Os dedos dele, apoiados no sofá, se crisparam de leve. Então seu olhar desceu lentamente, parando com intensidade nos lábios rosados que haviam acabado de fugir dos dele.
A garganta de Henrique secou. O desejo o consumia por inteiro. Ele engoliu em seco e murmurou, rouco:
— Carol... Pensa com carinho.
O ar da sala pareceu esquentar de repente. Uma tensão vaga, insinuante, se espalhou pelo ambiente.
O perfume discreto dele, misturado ao calor da respiração, a envolveu por completo.
O coração de Carolina disparou. O corpo inteiro enrijeceu. As mãos se fecharam de leve, e ela já não sabia o que fazer.
Enquanto afundava em pensamentos confusos, Henrique também estava no limite.
Seu olhar percorreu o rosto delicado e corado dela, os lábios úmidos, o pescoço claro, os ombros provocantes. Dentro dele, o desejo avançava sem freio, bruto e avassalador, como uma manada em disparada.
A chama ardia cada vez mais forte, e nem todo o autocontrole feroz que sempre tivera era capaz de conter os pensamentos que o invadiam naquele momento.
Incontáveis vezes ele já se imaginara prendendo Carolina sob o próprio corpo.

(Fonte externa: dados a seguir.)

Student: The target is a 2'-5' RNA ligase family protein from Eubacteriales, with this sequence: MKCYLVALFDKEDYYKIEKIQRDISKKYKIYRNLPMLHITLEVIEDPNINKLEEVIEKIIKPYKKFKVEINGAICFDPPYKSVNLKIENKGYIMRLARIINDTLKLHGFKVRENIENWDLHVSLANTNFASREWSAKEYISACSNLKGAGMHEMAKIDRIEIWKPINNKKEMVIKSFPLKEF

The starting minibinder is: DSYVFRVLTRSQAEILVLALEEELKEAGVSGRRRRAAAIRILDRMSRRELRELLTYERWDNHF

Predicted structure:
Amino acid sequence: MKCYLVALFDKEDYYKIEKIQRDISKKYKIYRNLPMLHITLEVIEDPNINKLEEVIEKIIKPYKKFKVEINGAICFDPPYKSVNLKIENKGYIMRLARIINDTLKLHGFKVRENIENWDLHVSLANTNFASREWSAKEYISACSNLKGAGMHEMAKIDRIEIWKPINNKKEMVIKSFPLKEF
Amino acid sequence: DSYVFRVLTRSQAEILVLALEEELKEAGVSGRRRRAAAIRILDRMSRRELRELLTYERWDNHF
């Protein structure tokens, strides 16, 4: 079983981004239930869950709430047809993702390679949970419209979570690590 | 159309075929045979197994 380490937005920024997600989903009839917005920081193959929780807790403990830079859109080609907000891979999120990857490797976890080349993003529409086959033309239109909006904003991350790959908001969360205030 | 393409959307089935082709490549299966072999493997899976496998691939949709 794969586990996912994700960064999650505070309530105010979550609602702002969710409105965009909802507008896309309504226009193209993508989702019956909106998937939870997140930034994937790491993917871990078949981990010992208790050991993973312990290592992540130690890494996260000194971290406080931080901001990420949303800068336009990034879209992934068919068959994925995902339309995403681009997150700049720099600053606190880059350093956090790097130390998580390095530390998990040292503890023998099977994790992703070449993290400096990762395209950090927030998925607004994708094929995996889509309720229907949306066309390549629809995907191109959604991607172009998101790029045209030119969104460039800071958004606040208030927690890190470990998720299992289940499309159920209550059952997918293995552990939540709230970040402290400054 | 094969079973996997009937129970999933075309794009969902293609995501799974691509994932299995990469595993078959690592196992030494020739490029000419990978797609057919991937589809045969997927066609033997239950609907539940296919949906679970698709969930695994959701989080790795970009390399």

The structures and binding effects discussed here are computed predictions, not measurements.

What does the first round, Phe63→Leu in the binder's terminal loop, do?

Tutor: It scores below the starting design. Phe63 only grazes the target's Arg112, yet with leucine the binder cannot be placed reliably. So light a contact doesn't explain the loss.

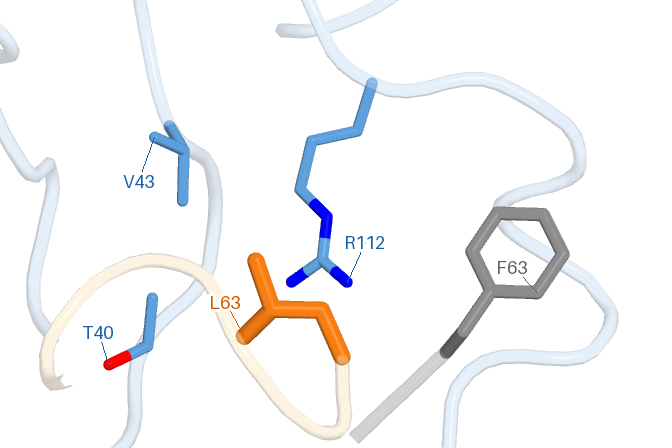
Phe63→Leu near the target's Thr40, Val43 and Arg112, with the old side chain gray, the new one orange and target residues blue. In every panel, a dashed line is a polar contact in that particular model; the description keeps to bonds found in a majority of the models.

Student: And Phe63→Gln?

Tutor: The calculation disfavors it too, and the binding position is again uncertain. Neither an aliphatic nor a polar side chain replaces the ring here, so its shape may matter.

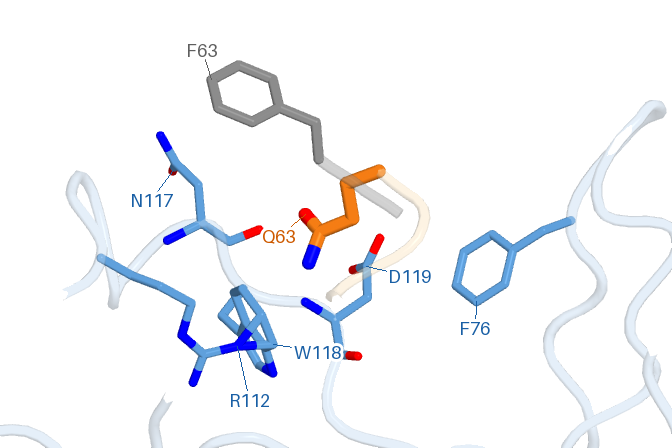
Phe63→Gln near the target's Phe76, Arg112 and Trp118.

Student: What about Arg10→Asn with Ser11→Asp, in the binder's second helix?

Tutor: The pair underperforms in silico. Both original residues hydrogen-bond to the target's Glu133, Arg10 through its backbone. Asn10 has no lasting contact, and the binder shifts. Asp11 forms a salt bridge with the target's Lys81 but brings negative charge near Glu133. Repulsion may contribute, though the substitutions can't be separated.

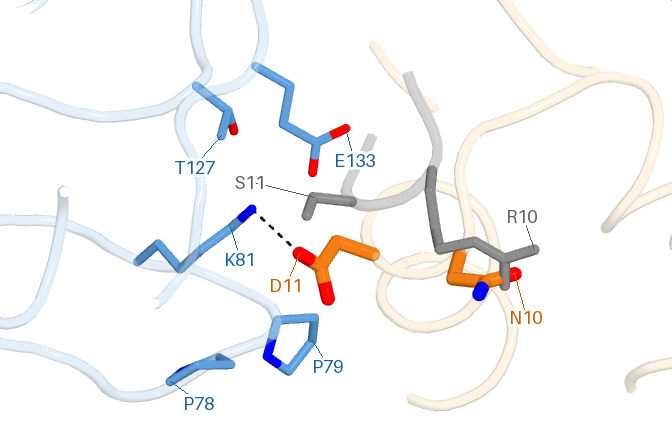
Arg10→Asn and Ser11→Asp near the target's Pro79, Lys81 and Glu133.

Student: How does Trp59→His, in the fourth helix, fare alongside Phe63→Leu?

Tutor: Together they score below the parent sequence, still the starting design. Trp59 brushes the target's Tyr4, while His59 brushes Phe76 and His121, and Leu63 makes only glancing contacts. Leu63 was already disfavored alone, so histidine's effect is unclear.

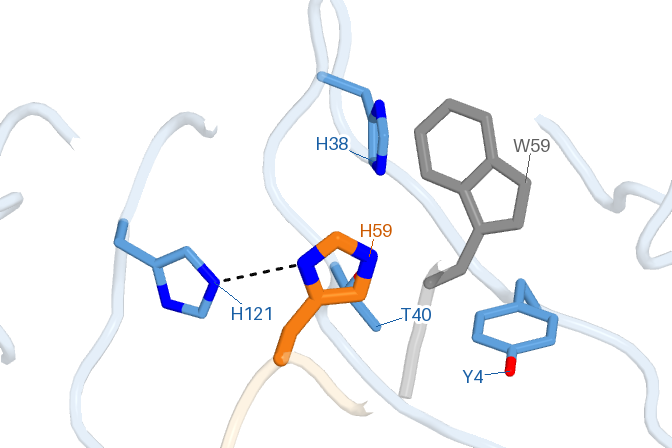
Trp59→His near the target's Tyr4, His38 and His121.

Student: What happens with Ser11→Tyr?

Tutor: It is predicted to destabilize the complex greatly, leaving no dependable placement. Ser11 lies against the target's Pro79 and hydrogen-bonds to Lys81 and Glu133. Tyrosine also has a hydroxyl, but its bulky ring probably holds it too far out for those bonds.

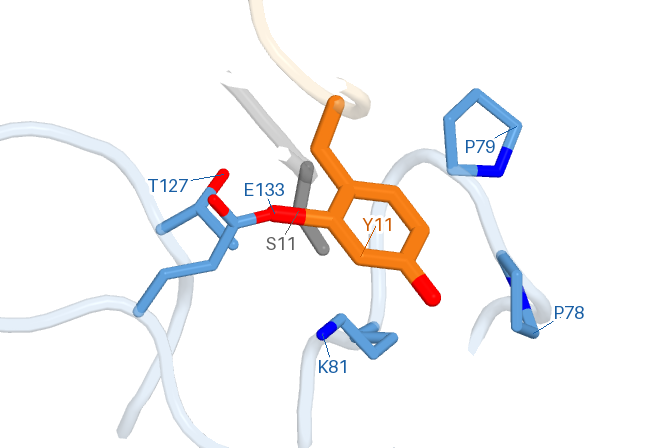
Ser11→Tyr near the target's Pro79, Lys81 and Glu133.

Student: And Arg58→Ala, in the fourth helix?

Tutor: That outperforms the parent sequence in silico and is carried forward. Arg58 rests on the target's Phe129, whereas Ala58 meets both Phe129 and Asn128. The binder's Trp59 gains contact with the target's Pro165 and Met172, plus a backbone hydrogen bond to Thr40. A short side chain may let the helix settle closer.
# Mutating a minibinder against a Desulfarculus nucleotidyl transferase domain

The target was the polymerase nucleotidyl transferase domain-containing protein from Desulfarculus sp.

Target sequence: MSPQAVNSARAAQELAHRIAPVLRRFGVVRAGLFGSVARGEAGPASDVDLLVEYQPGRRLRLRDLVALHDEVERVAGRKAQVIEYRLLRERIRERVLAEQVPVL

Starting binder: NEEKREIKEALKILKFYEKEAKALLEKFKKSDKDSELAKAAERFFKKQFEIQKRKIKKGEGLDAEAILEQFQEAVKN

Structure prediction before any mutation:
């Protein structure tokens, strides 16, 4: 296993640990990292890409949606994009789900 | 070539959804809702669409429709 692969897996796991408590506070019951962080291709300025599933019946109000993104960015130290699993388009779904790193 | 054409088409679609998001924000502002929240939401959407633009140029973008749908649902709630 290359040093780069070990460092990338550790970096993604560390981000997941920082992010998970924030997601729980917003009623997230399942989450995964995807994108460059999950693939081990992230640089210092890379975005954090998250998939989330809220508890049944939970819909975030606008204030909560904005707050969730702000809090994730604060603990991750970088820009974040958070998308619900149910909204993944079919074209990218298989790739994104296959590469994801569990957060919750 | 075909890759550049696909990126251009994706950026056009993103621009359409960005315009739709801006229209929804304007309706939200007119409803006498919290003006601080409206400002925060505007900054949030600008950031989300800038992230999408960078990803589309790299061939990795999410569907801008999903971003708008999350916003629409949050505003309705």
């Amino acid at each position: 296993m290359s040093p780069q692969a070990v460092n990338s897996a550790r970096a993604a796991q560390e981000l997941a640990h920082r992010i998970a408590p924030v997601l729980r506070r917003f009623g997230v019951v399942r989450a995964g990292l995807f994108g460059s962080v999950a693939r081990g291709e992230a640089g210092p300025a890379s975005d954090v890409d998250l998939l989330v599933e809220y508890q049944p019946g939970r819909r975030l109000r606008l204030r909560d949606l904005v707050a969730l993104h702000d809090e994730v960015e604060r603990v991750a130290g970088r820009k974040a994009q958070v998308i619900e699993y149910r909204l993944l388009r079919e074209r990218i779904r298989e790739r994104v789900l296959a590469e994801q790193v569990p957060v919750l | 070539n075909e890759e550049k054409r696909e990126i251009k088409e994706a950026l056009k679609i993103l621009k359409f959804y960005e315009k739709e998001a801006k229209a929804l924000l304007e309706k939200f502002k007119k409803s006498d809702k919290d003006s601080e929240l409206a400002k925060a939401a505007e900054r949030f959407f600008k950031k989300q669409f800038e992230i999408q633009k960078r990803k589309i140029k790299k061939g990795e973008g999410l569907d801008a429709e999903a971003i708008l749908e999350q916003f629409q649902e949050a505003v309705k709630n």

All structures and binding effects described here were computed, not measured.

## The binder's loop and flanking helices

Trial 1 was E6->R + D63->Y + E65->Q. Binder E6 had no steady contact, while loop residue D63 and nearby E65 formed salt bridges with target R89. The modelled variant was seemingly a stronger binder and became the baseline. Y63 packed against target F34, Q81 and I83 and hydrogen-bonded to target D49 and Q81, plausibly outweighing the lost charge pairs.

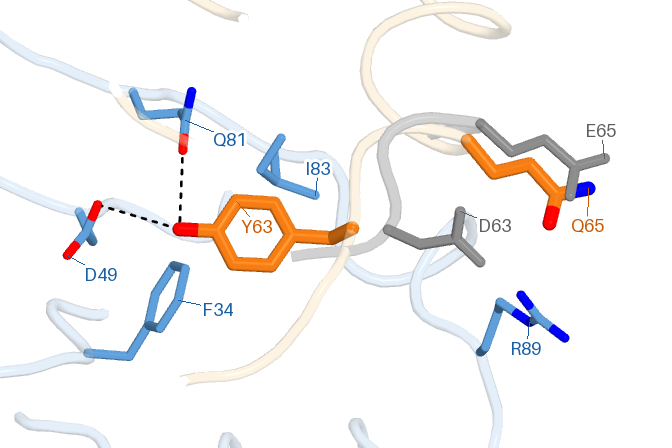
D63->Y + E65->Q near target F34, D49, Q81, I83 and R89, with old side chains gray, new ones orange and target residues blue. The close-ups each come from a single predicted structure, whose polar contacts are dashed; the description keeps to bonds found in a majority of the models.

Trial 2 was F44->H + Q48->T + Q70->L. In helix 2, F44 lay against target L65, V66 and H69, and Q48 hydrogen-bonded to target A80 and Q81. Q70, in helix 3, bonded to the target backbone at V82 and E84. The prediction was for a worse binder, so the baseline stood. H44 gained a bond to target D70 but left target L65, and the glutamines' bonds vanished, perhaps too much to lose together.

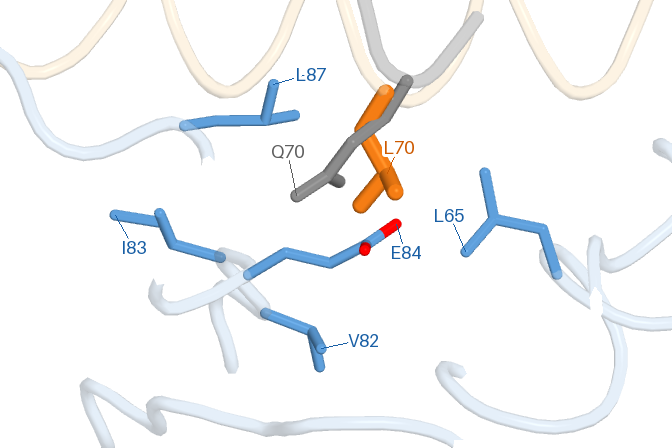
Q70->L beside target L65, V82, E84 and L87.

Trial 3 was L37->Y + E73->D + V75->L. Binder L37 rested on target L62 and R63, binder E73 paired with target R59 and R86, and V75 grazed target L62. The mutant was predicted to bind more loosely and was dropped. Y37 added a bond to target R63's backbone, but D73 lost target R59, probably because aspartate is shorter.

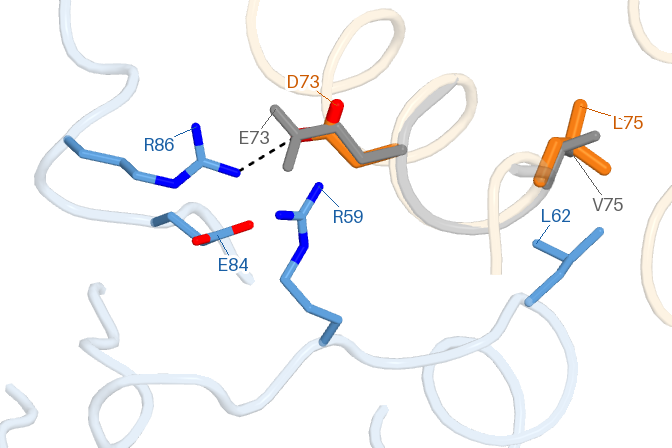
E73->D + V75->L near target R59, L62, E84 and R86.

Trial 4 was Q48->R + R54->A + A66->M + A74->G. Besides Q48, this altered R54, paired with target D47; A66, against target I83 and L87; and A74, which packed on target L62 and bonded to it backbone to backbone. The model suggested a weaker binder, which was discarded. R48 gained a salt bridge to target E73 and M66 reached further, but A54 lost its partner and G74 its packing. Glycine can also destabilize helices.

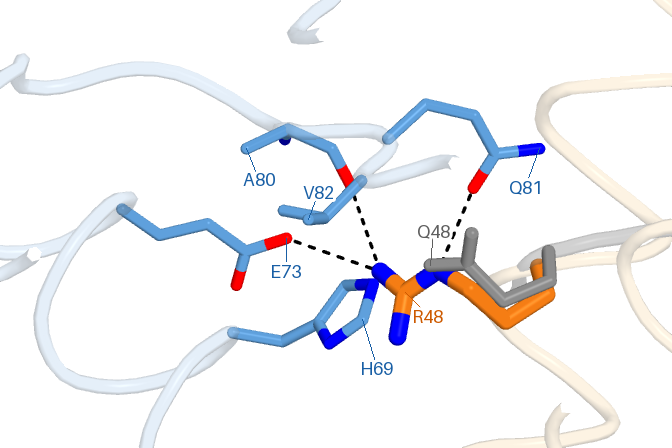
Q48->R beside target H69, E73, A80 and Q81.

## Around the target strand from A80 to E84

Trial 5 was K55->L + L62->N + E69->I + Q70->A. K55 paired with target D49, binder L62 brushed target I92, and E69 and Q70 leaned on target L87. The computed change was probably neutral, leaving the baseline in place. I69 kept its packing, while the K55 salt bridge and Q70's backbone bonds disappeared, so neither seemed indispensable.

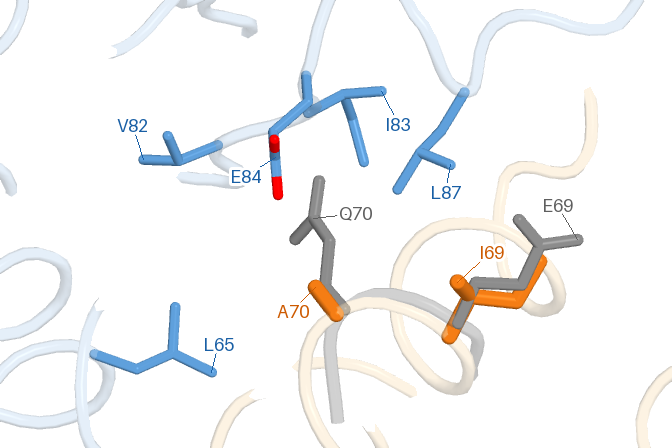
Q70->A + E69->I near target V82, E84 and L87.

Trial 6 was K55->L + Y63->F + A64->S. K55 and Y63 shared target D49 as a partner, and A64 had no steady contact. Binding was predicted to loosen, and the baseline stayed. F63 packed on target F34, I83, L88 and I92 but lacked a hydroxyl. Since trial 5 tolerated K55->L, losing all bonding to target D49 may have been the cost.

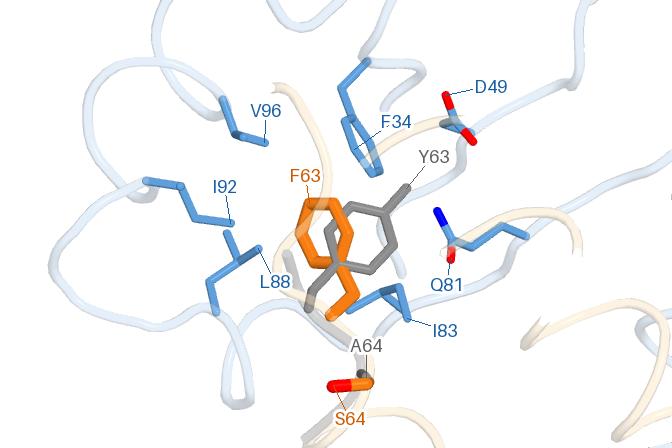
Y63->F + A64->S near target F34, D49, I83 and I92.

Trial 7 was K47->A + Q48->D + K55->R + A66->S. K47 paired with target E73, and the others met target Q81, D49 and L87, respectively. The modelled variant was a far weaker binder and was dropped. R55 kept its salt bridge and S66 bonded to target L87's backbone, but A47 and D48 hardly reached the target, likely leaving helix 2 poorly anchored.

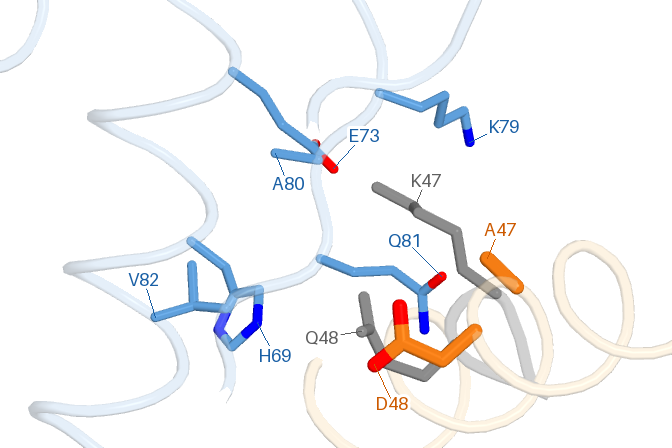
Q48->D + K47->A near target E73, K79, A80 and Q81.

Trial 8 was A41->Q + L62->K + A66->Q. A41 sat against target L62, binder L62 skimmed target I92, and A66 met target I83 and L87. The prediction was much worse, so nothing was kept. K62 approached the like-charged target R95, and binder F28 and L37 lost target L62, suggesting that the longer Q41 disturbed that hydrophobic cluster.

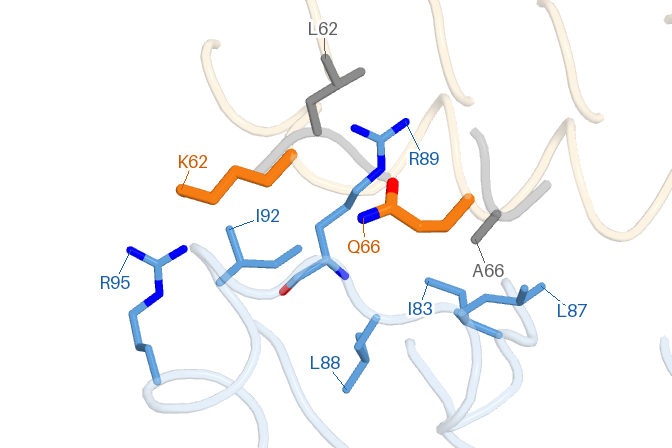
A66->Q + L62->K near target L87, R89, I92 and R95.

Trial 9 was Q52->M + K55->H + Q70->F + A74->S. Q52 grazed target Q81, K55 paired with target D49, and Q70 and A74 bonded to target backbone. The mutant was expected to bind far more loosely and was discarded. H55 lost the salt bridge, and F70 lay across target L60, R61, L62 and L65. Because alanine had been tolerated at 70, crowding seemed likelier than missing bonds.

Como alguém que havia atravessado metade da vida perdido no deserto, ressequido, faminto por uma única gota de chuva.
Henrique fechou a mão em punho e se levantou de repente.
Quando falou, a voz saiu áspera:
— Vou tomar um banho.
Depois disso, entrou no banheiro do quarto em passos largos.
No instante em que ele saiu, Carolina desabou de vez. O corpo inteiro amoleceu, e ela se deixou escorregar no sofá, respirando fundo várias vezes.
O rosto queimava. O coração estava um caos.
Um homem que, desde o começo do namoro, sempre fizera questão de ocupar um lugar ao lado dela agora, de repente, dizia que não precisava mais de rótulo nenhum?
No fundo, aquilo era uma irresponsabilidade com a própria família.